Push back against the bill in the past few weeks has brought all this to light. So, even if the conservatives don’t get their way, I think it was worth doing. At this point, the only way they “lose” is to capitulate.

I frequently read Red State to keep tabs on what the crazies are thinking. And they really do see Boehner and other members of the leadership as “RINOs”, weaklings who always cave, etc. I see that as ridiculous. But I also think it’s ridiculous when liberals accuse Obama and Reid (and Pelosi when she was Speaker) of the same thing. All of the party leaders on both sides are IMO reasonably stalwart defenders of their side’s ideology, but are just not as adamantine as the most extreme members of the respective bases would prefer.

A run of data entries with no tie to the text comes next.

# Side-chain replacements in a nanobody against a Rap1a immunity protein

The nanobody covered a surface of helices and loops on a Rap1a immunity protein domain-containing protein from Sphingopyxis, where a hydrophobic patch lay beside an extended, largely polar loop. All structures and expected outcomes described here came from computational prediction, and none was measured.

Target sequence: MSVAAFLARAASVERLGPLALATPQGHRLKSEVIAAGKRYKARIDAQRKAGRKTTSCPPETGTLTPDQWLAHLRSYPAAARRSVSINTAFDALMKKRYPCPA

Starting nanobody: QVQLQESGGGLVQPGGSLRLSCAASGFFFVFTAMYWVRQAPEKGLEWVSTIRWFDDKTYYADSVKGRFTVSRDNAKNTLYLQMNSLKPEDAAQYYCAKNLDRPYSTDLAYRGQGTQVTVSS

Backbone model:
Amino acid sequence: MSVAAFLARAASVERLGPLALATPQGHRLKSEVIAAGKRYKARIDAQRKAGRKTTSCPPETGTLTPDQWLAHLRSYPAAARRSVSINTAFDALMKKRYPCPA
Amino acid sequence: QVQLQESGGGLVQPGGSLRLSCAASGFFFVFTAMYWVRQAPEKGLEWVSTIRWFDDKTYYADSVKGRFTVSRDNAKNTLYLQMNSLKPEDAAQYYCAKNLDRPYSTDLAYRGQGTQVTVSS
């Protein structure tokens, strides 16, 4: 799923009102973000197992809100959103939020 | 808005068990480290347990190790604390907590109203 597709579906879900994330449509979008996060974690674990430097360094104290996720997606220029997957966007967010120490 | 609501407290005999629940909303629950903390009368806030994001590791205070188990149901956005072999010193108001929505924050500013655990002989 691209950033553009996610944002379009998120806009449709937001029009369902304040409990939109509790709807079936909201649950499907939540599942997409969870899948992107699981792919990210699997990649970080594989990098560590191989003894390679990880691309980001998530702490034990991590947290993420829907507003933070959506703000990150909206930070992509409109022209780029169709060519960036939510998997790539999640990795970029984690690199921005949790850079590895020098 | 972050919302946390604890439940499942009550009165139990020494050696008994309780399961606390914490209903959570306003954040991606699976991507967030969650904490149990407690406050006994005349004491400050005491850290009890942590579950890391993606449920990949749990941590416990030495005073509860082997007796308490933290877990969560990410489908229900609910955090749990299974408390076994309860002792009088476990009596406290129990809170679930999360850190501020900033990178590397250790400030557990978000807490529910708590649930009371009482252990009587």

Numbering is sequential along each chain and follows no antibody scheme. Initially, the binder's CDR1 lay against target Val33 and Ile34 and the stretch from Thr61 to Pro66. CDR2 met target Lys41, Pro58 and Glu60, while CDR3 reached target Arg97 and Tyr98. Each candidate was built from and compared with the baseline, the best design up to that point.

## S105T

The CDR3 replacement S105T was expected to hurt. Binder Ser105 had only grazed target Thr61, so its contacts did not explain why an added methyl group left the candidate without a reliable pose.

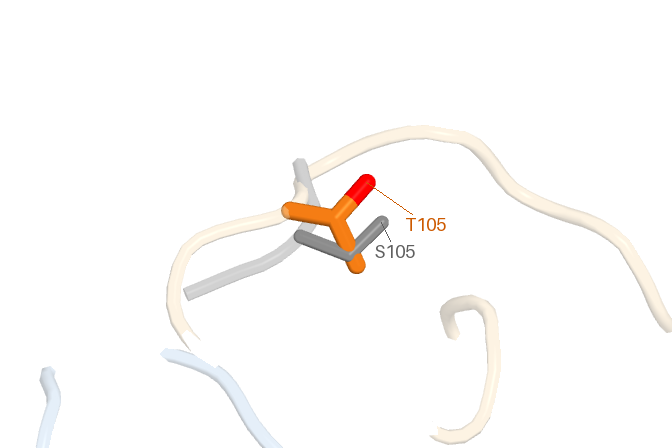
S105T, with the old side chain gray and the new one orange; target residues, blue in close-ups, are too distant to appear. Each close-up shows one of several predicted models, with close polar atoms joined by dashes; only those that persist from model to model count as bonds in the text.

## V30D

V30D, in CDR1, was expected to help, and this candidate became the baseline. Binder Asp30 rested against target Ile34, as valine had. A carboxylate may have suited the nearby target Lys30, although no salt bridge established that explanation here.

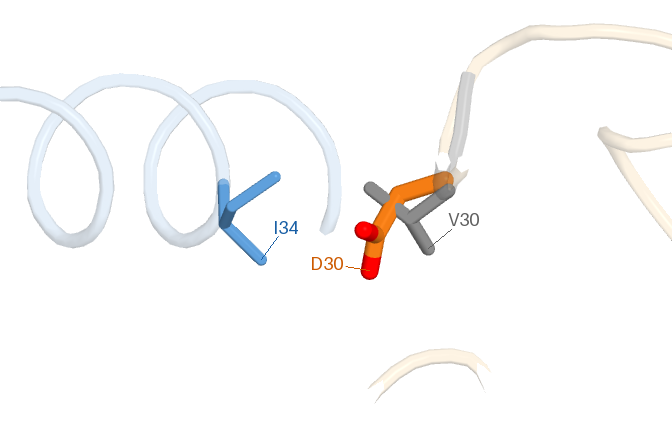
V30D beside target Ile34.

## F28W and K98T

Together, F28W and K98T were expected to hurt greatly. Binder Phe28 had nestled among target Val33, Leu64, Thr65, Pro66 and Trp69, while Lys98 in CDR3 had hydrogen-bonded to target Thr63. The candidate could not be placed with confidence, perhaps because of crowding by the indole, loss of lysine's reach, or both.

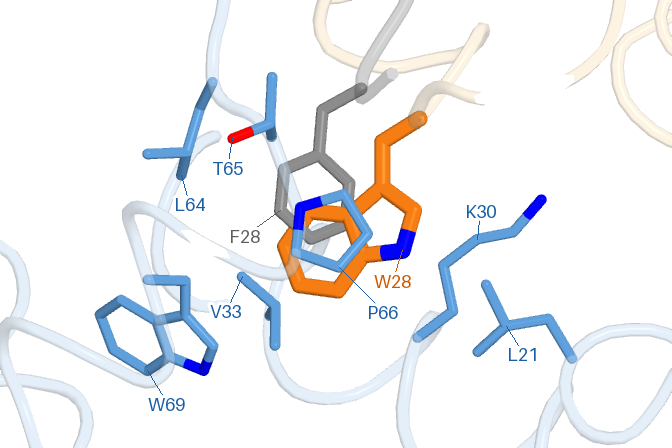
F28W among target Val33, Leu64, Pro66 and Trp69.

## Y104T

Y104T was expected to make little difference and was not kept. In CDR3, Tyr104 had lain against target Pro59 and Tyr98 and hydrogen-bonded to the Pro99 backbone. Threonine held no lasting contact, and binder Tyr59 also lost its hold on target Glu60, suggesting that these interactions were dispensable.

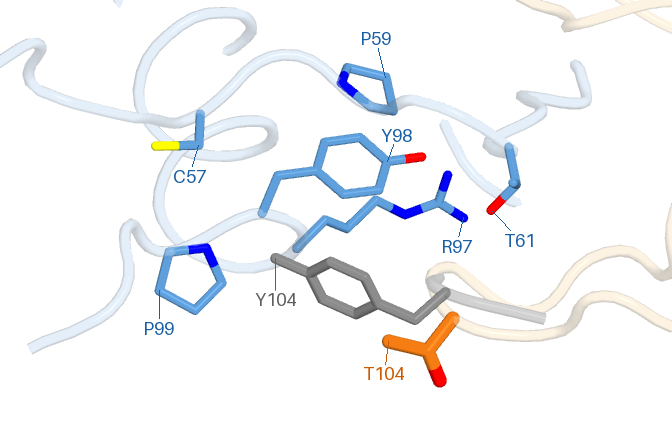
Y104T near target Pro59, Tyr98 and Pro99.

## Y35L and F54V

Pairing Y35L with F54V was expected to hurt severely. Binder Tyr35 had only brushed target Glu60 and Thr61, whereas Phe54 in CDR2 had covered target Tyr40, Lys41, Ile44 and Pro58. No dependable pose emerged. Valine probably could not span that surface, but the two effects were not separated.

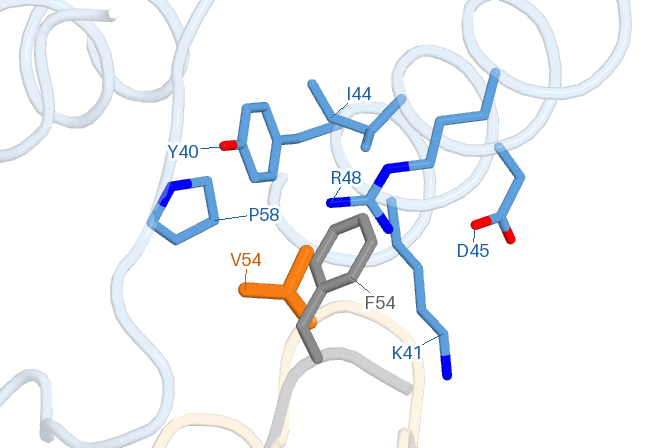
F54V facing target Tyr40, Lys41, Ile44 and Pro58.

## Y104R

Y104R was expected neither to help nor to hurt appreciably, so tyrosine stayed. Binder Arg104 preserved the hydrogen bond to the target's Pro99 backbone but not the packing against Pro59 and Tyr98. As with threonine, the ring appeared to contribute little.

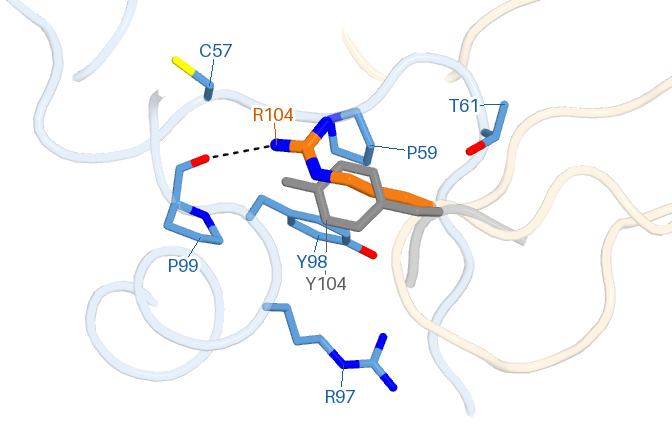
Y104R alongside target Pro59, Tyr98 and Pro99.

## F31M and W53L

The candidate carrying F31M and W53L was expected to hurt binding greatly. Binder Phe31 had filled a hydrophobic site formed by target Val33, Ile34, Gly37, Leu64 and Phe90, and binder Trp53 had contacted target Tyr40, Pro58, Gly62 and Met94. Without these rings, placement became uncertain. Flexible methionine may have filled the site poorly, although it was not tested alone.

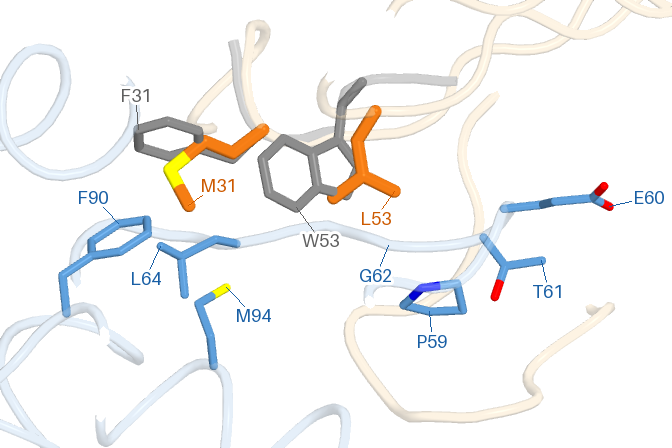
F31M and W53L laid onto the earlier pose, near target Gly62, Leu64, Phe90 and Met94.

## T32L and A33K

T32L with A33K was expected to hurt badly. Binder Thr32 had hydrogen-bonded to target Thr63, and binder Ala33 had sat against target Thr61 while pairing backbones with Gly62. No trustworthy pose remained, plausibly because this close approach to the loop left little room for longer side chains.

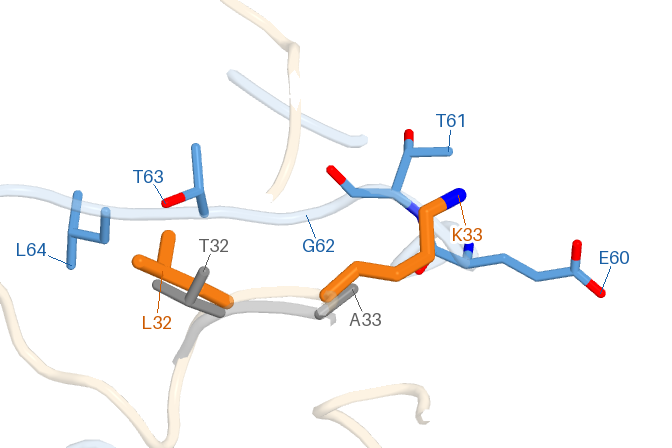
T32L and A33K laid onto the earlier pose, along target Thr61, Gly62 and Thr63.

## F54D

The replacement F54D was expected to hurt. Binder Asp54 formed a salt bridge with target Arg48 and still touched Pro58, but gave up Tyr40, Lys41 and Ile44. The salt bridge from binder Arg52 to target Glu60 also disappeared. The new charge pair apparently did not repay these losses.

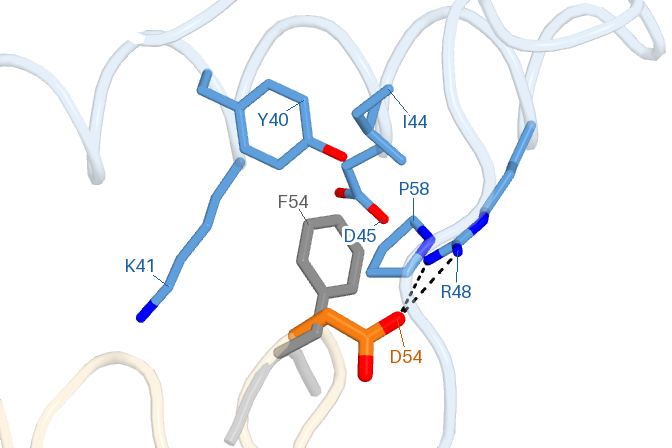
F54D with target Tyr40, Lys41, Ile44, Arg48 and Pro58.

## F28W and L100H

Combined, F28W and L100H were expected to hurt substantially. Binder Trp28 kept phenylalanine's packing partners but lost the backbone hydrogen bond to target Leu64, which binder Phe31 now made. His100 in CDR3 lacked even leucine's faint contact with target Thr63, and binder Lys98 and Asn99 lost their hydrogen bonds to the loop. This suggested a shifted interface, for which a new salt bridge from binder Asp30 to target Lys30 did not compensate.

But if he loses his speakership, the next Speaker just does the same thing (brings to mind Nixon’s “Saturday night massacre”). I can’t really blame him for sticking to only bringing up bills to the floor that have his own caucus’s support. To say “no, I can’t do that because this is endangering the country” is to admit that his own party is a danger to the country. And then he ought to not just bring things to the floor to get Democratic votes, he ought to resign from the GOP. Right? I mean, that’s what I’d do, but I’d never be a Republican to begin with.

I like a proposal that I saw contributed by a reader to Jim Fallows’s blog. Harry Reid should attach the immigration bill the Senate passed earlier in the year to the CR (the House Republicans hate it although it would be a lifeline to potentially help them not be completely made extinct in a country where Hispanics are inexorably becoming a greater and greater political force). Then when they go to conference with the CR the House passed with their conditions attached (delay Obamacare is I think the big one), they can say “okay, you drop your attachments, we’ll drop the immigration ones, and we’ll just pass a clean CR”. Voila–compromise! :wink:

The special case is a party that meets in secret on Inauguration Day and vows never to support a single thing that the new president may want to do.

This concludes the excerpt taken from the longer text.